EXERCISE DESCRIPTION
Omit every picture, then return each line of the data below exactly.

DATA FOR REVIEW
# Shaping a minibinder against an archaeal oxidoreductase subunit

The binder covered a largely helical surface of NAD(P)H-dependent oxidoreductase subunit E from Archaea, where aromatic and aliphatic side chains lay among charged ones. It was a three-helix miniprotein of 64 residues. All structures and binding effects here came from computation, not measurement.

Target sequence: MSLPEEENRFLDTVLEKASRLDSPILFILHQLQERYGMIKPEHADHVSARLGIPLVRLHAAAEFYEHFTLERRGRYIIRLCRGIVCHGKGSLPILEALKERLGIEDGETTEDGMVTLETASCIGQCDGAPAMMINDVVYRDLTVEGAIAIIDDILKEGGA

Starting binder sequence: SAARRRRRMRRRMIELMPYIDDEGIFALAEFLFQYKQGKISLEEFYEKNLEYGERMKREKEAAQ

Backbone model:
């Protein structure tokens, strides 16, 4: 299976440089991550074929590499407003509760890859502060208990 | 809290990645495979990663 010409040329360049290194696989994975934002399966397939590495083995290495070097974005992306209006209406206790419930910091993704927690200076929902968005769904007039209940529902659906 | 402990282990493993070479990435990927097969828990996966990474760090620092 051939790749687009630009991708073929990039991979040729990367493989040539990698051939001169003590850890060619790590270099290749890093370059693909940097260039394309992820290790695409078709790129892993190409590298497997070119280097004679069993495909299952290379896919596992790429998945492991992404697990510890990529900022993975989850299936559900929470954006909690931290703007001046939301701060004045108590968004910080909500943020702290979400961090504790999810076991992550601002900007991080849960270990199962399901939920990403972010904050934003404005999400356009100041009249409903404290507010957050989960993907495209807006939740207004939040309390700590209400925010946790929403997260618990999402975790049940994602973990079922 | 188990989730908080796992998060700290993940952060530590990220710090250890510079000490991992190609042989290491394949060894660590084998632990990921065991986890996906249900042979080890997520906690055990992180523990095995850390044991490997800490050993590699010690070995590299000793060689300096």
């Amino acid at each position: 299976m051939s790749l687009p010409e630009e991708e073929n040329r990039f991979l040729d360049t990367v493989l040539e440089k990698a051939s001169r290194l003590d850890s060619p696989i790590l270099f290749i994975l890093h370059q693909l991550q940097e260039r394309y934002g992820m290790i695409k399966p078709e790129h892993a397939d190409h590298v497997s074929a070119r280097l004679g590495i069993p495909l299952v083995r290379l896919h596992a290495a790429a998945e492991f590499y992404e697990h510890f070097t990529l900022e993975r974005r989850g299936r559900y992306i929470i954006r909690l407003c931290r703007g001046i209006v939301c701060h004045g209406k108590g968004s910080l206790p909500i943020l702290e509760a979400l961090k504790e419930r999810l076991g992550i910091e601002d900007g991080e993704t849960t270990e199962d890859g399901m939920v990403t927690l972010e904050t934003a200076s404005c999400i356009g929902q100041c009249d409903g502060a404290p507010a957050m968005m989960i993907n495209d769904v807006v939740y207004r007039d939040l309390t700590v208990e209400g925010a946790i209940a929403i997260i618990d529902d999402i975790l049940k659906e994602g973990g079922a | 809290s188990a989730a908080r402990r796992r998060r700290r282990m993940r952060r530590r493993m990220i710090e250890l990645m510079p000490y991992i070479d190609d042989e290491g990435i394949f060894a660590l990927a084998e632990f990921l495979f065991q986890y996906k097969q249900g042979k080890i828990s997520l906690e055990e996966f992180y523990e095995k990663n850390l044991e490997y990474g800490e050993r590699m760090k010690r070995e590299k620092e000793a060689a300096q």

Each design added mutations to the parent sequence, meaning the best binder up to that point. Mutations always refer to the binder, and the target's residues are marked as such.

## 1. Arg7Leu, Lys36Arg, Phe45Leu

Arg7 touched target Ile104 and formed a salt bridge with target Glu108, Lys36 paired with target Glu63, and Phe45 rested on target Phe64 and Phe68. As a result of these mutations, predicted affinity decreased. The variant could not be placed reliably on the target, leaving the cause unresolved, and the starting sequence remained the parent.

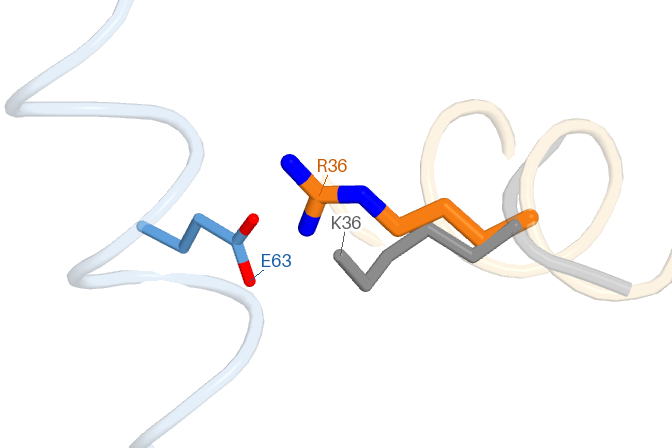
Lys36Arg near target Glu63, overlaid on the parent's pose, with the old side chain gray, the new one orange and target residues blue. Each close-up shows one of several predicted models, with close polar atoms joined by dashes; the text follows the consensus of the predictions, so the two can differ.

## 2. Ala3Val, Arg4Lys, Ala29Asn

SOLUTION FOR THIS TASK
# Shaping a minibinder against an archaeal oxidoreductase subunit

The binder covered a largely helical surface of NAD(P)H-dependent oxidoreductase subunit E from Archaea, where aromatic and aliphatic side chains lay among charged ones. It was a three-helix miniprotein of 64 residues. All structures and binding effects here came from computation, not measurement.

Target sequence: MSLPEEENRFLDTVLEKASRLDSPILFILHQLQERYGMIKPEHADHVSARLGIPLVRLHAAAEFYEHFTLERRGRYIIRLCRGIVCHGKGSLPILEALKERLGIEDGETTEDGMVTLETASCIGQCDGAPAMMINDVVYRDLTVEGAIAIIDDILKEGGA

Starting binder sequence: SAARRRRRMRRRMIELMPYIDDEGIFALAEFLFQYKQGKISLEEFYEKNLEYGERMKREKEAAQ

Backbone model:
């Protein structure tokens, strides 16, 4: 299976440089991550074929590499407003509760890859502060208990 | 809290990645495979990663 010409040329360049290194696989994975934002399966397939590495083995290495070097974005992306209006209406206790419930910091993704927690200076929902968005769904007039209940529902659906 | 402990282990493993070479990435990927097969828990996966990474760090620092 051939790749687009630009991708073929990039991979040729990367493989040539990698051939001169003590850890060619790590270099290749890093370059693909940097260039394309992820290790695409078709790129892993190409590298497997070119280097004679069993495909299952290379896919596992790429998945492991992404697990510890990529900022993975989850299936559900929470954006909690931290703007001046939301701060004045108590968004910080909500943020702290979400961090504790999810076991992550601002900007991080849960270990199962399901939920990403972010904050934003404005999400356009100041009249409903404290507010957050989960993907495209807006939740207004939040309390700590209400925010946790929403997260618990999402975790049940994602973990079922 | 188990989730908080796992998060700290993940952060530590990220710090250890510079000490991992190609042989290491394949060894660590084998632990990921065991986890996906249900042979080890997520906690055990992180523990095995850390044991490997800490050993590699010690070995590299000793060689300096």
């Amino acid at each position: 299976m051939s790749l687009p010409e630009e991708e073929n040329r990039f991979l040729d360049t990367v493989l040539e440089k990698a051939s001169r290194l003590d850890s060619p696989i790590l270099f290749i994975l890093h370059q693909l991550q940097e260039r394309y934002g992820m290790i695409k399966p078709e790129h892993a397939d190409h590298v497997s074929a070119r280097l004679g590495i069993p495909l299952v083995r290379l896919h596992a290495a790429a998945e492991f590499y992404e697990h510890f070097t990529l900022e993975r974005r989850g299936r559900y992306i929470i954006r909690l407003c931290r703007g001046i209006v939301c701060h004045g209406k108590g968004s910080l206790p909500i943020l702290e509760a979400l961090k504790e419930r999810l076991g992550i910091e601002d900007g991080e993704t849960t270990e199962d890859g399901m939920v990403t927690l972010e904050t934003a200076s404005c999400i356009g929902q100041c009249d409903g502060a404290p507010a957050m968005m989960i993907n495209d769904v807006v939740y207004r007039d939040l309390t700590v208990e209400g925010a946790i209940a929403i997260i618990d529902d999402i975790l049940k659906e994602g973990g079922a | 809290s188990a989730a908080r402990r796992r998060r700290r282990m993940r952060r530590r493993m990220i710090e250890l990645m510079p000490y991992i070479d190609d042989e290491g990435i394949f060894a660590l990927a084998e632990f990921l495979f065991q986890y996906k097969q249900g042979k080890i828990s997520l906690e055990e996966f992180y523990e095995k990663n850390l044991e490997y990474g800490e050993r590699m760090k010690r070995e590299k620092e000793a060689a300096q």

Each design added mutations to the parent sequence, meaning the best binder up to that point. Mutations always refer to the binder, and the target's residues are marked as such.

## 1. Arg7Leu, Lys36Arg, Phe45Leu

Arg7 touched target Ile104 and formed a salt bridge with target Glu108, Lys36 paired with target Glu63, and Phe45 rested on target Phe64 and Phe68. As a result of these mutations, predicted affinity decreased. The variant could not be placed reliably on the target, leaving the cause unresolved, and the starting sequence remained the parent.

Lys36Arg near target Glu63, overlaid on the parent's pose, with the old side chain gray, the new one orange and target residues blue. Each close-up shows one of several predicted models, with close polar atoms joined by dashes; the text follows the consensus of the predictions, so the two can differ.

## 2. Ala3Val, Arg4Lys, Ala29Asn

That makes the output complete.